The Wonders of the World
by Bruce Feiler
Not long ago, I was invited to join a panel that would select the Seven New Wonders of the World. Seven of us, convened by a major television network and leading newspaper, were locked into a room for the better part of a day. Among us were the Asia Guy, the Astronomy Guy, the Naturalist, and the Archaeologist. I was the Middle East Guy. I scoured the region for places that I thought might make the final list. Places that were magical, transcendent, and meaningful. Places that were timeless, but also contained a message that was important for today.
I ultimately chose three sites for consideration. All three had roots in antiquity, had deep spiritual connections, and were symbols of inter-religious coexistence.

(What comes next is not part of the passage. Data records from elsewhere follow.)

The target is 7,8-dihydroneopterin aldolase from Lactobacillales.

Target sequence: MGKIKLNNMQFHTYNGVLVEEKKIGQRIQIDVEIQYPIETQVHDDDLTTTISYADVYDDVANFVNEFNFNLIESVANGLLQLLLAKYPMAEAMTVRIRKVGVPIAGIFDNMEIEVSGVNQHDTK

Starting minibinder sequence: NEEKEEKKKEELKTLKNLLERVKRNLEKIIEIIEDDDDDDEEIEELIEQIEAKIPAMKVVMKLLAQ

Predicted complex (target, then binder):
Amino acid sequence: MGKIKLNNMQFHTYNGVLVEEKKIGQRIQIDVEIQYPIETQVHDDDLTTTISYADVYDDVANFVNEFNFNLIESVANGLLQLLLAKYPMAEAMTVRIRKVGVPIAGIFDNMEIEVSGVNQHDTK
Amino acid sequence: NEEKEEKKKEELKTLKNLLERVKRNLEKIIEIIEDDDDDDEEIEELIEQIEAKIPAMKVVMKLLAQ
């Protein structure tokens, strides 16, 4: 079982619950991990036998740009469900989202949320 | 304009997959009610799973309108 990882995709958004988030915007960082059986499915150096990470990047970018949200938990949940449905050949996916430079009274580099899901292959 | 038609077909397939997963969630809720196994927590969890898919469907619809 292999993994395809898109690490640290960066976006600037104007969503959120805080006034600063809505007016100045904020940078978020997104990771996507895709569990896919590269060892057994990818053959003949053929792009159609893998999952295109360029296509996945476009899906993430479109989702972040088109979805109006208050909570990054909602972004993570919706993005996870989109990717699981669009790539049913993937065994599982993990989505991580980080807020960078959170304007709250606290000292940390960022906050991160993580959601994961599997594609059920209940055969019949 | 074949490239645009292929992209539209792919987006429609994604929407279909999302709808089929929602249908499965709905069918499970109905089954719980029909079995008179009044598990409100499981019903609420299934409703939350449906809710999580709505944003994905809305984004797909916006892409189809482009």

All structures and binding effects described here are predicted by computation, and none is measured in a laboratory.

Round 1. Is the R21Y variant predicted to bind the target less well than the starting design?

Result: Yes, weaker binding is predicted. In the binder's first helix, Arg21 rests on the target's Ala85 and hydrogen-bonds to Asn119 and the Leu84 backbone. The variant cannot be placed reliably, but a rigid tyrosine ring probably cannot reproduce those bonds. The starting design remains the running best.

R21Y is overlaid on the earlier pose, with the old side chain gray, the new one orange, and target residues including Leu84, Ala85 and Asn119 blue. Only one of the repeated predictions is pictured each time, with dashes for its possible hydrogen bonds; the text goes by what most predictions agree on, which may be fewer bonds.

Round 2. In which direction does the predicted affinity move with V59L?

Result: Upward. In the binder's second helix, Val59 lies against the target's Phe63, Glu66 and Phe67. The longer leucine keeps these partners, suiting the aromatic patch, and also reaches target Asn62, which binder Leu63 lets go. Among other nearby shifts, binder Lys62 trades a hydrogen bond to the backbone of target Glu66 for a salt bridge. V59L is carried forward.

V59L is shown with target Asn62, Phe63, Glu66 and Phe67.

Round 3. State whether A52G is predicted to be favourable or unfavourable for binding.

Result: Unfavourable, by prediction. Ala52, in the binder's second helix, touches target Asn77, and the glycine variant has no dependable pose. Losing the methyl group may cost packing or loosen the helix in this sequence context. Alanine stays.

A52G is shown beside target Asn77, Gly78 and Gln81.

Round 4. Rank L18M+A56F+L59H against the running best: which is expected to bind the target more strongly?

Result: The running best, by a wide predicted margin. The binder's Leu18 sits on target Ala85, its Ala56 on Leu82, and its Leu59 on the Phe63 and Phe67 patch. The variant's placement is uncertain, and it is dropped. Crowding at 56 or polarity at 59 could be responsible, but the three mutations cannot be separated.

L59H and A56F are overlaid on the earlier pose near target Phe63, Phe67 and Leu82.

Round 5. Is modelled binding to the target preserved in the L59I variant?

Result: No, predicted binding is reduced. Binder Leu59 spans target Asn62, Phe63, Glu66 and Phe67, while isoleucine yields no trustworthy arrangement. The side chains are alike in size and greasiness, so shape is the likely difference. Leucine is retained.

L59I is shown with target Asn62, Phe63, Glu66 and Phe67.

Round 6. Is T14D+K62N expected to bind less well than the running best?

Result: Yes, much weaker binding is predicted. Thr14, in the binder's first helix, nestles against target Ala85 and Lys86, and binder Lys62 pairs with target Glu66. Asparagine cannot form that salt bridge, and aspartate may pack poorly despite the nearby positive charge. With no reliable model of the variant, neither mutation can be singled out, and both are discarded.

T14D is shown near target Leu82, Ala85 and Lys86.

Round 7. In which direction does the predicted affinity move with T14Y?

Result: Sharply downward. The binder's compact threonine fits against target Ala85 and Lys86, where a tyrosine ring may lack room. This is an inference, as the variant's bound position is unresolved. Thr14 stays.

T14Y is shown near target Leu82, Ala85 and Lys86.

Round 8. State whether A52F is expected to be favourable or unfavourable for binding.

The first was the Old City of Jerusalem. As Jeff Greenwald notes in his piece, “In Jerusalem,” one of thirty essays contained in this book, “Walled cities are worlds unto themselves.” But Jerusalem is a world that still influences the rest of the world. Half the globe’s believers consider it holy. While Jerusalem is often in the news for the tension on its streets, the defining fact of the city is that any panorama, any camera angle, any genuflection that incorporates one of its holy sites will necessarily include one of the others. For all its conflict, Jerusalem is a living laboratory of different cultures.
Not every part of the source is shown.